REQUIRED WORK:
Nothing but the lines from the top of the following entries through the line with "Predicted starting complex, target" should be printed, exactly as they are.

Source records:
----
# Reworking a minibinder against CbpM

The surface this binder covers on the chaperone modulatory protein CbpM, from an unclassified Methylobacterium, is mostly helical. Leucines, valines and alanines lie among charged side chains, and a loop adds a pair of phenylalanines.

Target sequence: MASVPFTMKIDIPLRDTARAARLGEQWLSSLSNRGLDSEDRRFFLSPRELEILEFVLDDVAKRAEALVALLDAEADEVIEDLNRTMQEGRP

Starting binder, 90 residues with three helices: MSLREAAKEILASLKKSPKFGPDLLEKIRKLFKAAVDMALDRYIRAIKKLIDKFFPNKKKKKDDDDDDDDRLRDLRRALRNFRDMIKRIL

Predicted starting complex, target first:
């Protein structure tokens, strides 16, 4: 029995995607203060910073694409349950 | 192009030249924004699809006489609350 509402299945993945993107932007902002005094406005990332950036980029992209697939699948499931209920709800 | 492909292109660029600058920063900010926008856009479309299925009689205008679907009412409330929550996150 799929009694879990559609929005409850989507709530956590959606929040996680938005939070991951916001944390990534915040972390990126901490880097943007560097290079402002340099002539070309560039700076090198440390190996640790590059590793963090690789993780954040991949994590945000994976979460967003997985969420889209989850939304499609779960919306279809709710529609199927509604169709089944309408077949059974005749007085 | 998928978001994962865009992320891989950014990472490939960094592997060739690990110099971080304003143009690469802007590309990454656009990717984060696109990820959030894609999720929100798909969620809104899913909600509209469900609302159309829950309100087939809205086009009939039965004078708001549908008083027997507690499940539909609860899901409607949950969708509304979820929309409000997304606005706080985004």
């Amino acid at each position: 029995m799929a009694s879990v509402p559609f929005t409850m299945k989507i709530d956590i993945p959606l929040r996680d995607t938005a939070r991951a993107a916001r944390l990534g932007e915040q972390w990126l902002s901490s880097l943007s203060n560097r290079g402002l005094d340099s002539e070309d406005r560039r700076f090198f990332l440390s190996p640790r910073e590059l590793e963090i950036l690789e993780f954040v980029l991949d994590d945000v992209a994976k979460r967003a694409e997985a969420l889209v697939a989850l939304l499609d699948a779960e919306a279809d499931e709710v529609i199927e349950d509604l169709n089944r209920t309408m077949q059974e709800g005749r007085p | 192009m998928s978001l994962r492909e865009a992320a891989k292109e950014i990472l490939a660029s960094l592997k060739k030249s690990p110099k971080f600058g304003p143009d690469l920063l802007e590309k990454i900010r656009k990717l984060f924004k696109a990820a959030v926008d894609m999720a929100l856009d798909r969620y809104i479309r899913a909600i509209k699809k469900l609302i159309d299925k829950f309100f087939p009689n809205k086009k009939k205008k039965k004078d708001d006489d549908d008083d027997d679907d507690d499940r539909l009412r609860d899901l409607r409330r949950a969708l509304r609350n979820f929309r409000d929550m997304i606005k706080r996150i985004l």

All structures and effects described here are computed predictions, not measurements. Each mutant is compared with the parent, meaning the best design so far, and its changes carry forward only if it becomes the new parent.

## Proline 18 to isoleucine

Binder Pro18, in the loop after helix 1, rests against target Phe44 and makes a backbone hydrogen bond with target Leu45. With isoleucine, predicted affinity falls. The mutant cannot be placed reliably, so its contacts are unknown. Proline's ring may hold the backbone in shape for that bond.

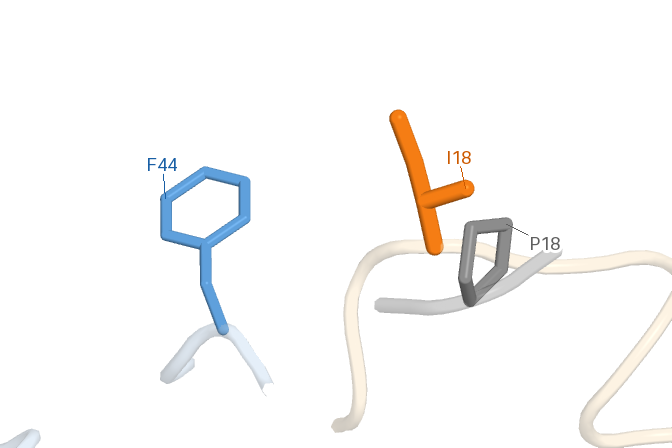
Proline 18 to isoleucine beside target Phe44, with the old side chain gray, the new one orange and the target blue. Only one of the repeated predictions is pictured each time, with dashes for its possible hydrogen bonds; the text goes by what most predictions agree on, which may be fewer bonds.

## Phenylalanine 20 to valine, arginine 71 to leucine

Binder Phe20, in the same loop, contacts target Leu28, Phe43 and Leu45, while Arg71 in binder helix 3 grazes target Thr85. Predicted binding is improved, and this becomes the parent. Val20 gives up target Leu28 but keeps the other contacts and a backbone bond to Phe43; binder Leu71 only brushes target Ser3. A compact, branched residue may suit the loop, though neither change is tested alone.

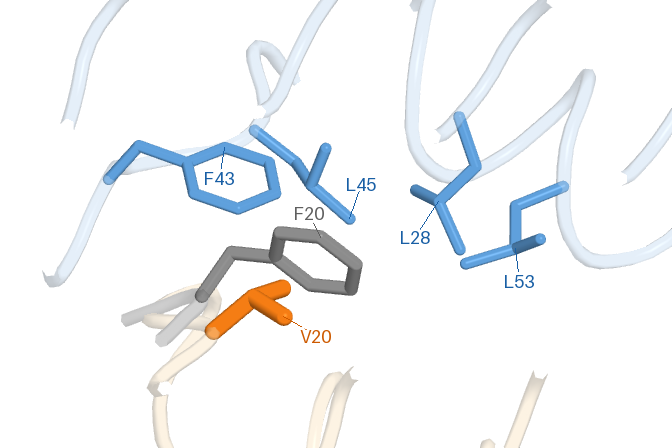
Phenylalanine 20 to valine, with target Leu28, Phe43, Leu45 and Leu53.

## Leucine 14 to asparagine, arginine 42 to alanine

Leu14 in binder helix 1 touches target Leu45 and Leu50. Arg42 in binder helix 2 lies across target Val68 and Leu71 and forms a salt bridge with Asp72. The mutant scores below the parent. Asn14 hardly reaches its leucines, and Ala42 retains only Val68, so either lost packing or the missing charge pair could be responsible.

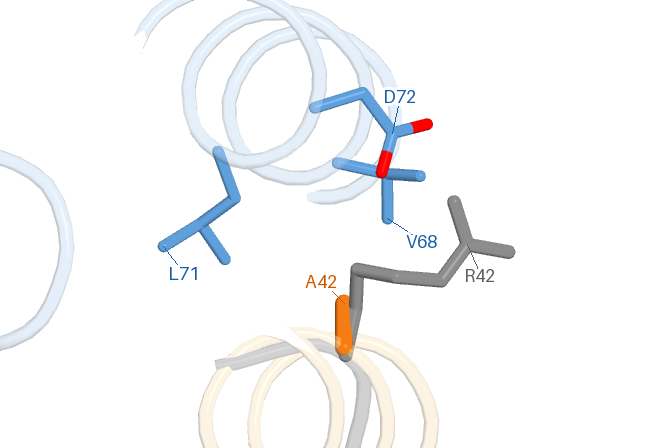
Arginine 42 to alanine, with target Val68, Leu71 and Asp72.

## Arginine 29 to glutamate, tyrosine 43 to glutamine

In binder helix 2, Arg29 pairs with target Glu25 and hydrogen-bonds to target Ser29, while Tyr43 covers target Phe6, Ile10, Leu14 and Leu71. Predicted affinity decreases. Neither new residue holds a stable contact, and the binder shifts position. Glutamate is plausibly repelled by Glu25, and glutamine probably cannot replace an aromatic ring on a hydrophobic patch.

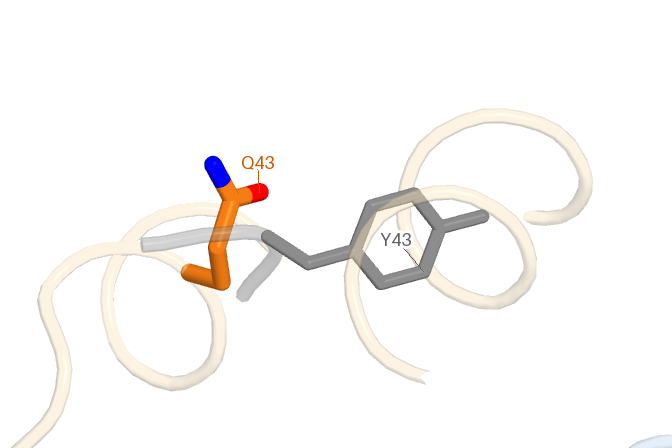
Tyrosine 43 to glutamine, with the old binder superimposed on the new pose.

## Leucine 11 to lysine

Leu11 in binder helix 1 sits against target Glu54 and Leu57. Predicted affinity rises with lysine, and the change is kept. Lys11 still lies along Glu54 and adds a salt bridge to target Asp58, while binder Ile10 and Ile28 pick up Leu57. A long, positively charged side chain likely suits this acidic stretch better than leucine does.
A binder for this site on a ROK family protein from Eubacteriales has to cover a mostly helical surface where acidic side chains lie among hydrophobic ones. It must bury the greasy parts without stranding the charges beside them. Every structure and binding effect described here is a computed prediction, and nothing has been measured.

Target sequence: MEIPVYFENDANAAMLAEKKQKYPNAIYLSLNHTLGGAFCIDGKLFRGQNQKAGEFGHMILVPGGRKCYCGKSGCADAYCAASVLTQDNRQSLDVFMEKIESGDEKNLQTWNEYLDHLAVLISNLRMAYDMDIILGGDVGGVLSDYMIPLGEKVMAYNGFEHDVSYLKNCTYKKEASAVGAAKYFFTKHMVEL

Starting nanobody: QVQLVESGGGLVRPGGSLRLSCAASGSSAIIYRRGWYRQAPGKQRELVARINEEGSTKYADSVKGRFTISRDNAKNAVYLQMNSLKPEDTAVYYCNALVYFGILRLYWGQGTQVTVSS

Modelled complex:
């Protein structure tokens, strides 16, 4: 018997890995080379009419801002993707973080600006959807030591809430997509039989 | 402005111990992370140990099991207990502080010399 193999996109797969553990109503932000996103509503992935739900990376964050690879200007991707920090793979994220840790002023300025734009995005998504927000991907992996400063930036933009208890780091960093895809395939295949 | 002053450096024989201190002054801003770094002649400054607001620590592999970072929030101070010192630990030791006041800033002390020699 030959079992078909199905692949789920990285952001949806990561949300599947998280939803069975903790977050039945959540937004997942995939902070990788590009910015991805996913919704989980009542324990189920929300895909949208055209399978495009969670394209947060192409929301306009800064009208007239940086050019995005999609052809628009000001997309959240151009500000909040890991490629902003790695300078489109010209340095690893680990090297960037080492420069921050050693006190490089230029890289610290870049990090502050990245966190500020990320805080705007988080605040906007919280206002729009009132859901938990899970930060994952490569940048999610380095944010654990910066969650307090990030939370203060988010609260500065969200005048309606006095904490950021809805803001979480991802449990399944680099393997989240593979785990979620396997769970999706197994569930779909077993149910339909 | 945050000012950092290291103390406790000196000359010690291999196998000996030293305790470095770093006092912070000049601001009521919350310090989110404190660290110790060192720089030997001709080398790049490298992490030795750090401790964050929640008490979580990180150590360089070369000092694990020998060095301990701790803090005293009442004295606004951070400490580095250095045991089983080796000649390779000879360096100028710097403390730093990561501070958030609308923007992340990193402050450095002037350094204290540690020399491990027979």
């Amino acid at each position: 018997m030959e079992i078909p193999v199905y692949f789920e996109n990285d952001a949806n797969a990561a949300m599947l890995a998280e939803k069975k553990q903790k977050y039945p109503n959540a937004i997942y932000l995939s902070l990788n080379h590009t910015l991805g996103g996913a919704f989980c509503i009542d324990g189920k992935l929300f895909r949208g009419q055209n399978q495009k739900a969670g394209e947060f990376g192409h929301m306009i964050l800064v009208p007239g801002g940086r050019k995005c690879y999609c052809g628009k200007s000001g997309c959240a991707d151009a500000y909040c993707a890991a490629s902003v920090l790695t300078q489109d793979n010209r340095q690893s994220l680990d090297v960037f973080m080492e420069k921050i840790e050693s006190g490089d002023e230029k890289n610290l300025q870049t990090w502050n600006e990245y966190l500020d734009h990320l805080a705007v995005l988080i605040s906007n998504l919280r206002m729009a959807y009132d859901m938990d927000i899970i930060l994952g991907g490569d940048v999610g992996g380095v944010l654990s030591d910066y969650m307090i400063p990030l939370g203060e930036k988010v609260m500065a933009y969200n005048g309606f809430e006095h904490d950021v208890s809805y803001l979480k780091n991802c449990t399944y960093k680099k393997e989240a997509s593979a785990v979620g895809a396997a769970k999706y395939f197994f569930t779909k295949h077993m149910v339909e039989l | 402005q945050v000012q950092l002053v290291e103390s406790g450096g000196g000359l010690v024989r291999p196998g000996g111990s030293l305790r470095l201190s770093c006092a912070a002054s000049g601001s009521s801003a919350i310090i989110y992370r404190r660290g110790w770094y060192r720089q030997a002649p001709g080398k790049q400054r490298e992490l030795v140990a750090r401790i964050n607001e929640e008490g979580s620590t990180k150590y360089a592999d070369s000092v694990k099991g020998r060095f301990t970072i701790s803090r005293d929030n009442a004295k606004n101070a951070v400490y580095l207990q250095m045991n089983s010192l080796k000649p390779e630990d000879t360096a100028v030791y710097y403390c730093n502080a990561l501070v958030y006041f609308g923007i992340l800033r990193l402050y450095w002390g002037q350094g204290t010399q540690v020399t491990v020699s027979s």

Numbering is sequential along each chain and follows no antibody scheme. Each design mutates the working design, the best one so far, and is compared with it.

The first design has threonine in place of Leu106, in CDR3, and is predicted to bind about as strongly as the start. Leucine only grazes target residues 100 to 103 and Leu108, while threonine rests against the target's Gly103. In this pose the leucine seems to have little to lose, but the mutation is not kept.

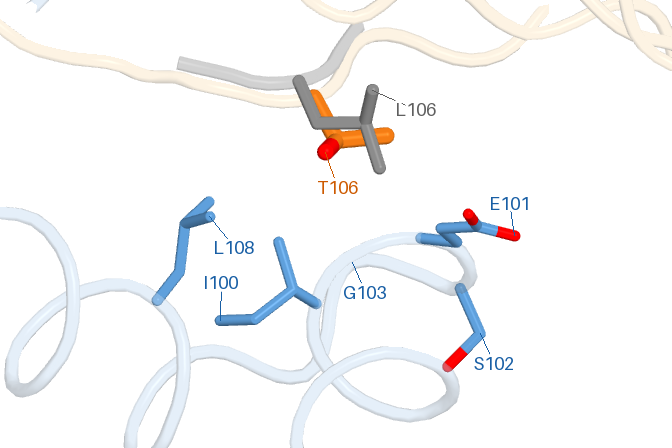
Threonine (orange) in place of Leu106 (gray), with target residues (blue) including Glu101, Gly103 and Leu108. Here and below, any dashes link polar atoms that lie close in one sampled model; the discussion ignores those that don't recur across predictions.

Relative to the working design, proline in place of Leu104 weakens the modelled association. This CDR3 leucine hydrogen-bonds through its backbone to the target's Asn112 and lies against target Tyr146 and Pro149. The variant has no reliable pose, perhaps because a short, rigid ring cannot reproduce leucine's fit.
----
ANSWER TO THE PROBLEM:
# Reworking a minibinder against CbpM

The surface this binder covers on the chaperone modulatory protein CbpM, from an unclassified Methylobacterium, is mostly helical. Leucines, valines and alanines lie among charged side chains, and a loop adds a pair of phenylalanines.

Target sequence: MASVPFTMKIDIPLRDTARAARLGEQWLSSLSNRGLDSEDRRFFLSPRELEILEFVLDDVAKRAEALVALLDAEADEVIEDLNRTMQEGRP

Starting binder, 90 residues with three helices: MSLREAAKEILASLKKSPKFGPDLLEKIRKLFKAAVDMALDRYIRAIKKLIDKFFPNKKKKKDDDDDDDDRLRDLRRALRNFRDMIKRIL

Predicted starting complex, target first:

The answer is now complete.